今度こたびもまた迷惑をかけた故、仮の墓所を設営するなら手の者を集めるが?」

「いいや、それには及ばない。一晩だけでかまわないが、そうさせてもらえるか?」

 グーゴルルに頭を下げられたファボは顔を左右に振って答えた。

「迷惑なんて訳ありませんけど、でも、ぼくは今晩はこの近くで野宿させてもらいますよ」

「気持ちは分かるよ、ファボ」

「ありがとうございます、ビブ様」

「んじゃ、フーメルさんを安置してこようぜ。そしたらここに戻ってきて、晩飯にしながら話を聞かせてくれよな」

 ザギに腿の裏をばしんと叩かれたテューイは苦笑いしたが、反論はしなかった。

「その前に、少しだけ待って。このまま子供達が会うのは、きっとフーメルさんにとってもつらいだろうから。ビブ君、おけみたいのある?」

「ん、あるよ。手伝う」

 相変わらず察しの良いビブが乾いた布とお湯を入れた鍋を持ってくると、エミリーのやろうとした事をグーゴルルが代わりに行い、弔う時の死に装束は、後で家から取ってきて着替えさせる事となった。

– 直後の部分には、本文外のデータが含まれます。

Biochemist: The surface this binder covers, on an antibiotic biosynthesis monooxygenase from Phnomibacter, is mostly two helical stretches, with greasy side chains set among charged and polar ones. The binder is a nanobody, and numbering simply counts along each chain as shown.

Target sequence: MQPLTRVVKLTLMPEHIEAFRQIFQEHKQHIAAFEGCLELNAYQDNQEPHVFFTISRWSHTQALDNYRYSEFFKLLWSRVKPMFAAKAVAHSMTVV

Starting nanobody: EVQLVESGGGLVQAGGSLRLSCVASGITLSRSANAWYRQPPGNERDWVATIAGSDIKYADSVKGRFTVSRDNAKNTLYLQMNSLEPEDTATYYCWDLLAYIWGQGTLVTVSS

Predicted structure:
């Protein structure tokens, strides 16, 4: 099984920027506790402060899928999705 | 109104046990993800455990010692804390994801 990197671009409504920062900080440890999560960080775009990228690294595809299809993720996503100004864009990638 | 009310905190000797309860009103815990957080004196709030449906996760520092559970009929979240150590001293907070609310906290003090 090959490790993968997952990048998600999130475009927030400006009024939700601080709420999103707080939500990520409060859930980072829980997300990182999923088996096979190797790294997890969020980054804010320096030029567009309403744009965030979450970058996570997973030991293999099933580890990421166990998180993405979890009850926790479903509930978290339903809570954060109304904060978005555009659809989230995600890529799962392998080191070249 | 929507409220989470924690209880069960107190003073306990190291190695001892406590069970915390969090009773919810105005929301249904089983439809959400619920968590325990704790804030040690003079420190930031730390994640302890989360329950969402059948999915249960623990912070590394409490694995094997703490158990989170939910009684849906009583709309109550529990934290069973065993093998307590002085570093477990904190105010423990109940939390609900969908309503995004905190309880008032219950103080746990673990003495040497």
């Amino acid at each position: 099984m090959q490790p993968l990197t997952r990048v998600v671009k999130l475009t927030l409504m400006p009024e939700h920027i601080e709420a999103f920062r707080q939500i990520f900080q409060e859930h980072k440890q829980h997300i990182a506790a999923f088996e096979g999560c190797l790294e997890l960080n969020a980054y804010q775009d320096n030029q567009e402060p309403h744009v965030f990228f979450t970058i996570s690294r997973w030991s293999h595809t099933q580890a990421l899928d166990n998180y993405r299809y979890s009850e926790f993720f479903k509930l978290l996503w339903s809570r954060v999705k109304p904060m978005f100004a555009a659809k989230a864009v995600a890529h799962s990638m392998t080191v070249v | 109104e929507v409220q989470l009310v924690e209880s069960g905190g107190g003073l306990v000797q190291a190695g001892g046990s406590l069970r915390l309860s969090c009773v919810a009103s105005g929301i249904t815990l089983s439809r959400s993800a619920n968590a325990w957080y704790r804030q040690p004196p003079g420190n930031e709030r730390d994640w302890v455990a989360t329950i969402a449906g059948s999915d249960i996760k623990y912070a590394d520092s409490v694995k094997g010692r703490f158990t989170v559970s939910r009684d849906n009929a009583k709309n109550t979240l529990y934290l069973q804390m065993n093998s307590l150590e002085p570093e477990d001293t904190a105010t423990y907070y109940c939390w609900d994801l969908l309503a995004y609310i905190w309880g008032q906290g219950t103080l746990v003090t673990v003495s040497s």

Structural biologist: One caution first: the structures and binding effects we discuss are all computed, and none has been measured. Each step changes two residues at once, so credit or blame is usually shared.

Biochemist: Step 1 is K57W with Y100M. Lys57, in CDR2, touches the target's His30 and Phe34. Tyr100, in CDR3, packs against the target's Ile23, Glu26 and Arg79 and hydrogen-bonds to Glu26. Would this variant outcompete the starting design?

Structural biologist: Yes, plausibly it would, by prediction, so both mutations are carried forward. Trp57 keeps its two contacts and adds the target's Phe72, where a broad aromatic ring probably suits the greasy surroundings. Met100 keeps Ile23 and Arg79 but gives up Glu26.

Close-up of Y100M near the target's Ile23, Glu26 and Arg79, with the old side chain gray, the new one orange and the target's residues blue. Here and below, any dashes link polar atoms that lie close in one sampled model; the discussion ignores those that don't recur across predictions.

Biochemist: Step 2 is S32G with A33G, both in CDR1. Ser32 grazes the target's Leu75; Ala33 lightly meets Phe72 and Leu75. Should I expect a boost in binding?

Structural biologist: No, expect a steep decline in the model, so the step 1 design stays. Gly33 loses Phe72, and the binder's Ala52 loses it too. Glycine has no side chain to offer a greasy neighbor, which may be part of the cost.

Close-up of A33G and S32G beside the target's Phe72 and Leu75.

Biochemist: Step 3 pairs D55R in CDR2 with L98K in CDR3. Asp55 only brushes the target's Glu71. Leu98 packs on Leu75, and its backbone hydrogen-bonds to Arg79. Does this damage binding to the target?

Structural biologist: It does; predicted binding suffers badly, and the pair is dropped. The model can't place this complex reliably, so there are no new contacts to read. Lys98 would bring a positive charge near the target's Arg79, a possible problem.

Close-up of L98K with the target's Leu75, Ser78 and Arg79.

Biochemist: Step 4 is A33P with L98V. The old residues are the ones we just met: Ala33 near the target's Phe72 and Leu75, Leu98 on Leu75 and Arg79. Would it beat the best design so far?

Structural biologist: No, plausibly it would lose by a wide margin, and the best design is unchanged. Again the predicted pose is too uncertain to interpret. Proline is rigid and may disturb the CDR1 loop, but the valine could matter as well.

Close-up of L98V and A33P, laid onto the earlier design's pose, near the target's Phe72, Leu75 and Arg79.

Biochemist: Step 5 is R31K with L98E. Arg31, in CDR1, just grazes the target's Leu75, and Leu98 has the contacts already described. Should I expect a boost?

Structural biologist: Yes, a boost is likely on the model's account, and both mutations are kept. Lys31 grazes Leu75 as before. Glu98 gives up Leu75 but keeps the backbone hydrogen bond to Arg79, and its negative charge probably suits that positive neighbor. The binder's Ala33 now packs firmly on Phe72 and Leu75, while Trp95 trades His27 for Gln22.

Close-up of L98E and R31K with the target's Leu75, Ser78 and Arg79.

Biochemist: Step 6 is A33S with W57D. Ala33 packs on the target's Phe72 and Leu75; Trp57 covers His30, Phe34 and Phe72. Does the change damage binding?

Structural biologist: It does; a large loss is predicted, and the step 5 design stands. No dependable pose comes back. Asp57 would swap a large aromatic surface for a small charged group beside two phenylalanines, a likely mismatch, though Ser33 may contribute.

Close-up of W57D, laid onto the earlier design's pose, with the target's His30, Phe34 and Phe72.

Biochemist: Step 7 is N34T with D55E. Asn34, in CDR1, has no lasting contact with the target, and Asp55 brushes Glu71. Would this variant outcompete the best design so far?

 フーメルの亡骸の汚れを拭っている間、手の空いていた者達が担架を作り、反省部屋へと安置し、そこでしばしの黙祷を捧げた後、一行はトウイッチの家へと戻り、地下スペースから運び出したテーブルや椅子に座り、ビブとエミリーの用意した夕食にありついた。

 誰もが疲れきり、積極的に口を開こうとはしない静かな食事の時間だったが、その分一人の例外もなくあっさりと食べ終わってしまったので、テューイから一番遠い席に座っていたエミリーが尋ねた。

「テューイ。いろいろと聞きたい事があって、でも答えられない事が多いってのはうんざりするほど聞いてるけど、答えられるなら答えて。あなたは、その、私の・・・」

「ああ、そうだ・・・」

 いっぺんに様々な感情が沸き上がってきたエミリーは、どうにかそれらに折り合いをつけて、一つの質問を口にした。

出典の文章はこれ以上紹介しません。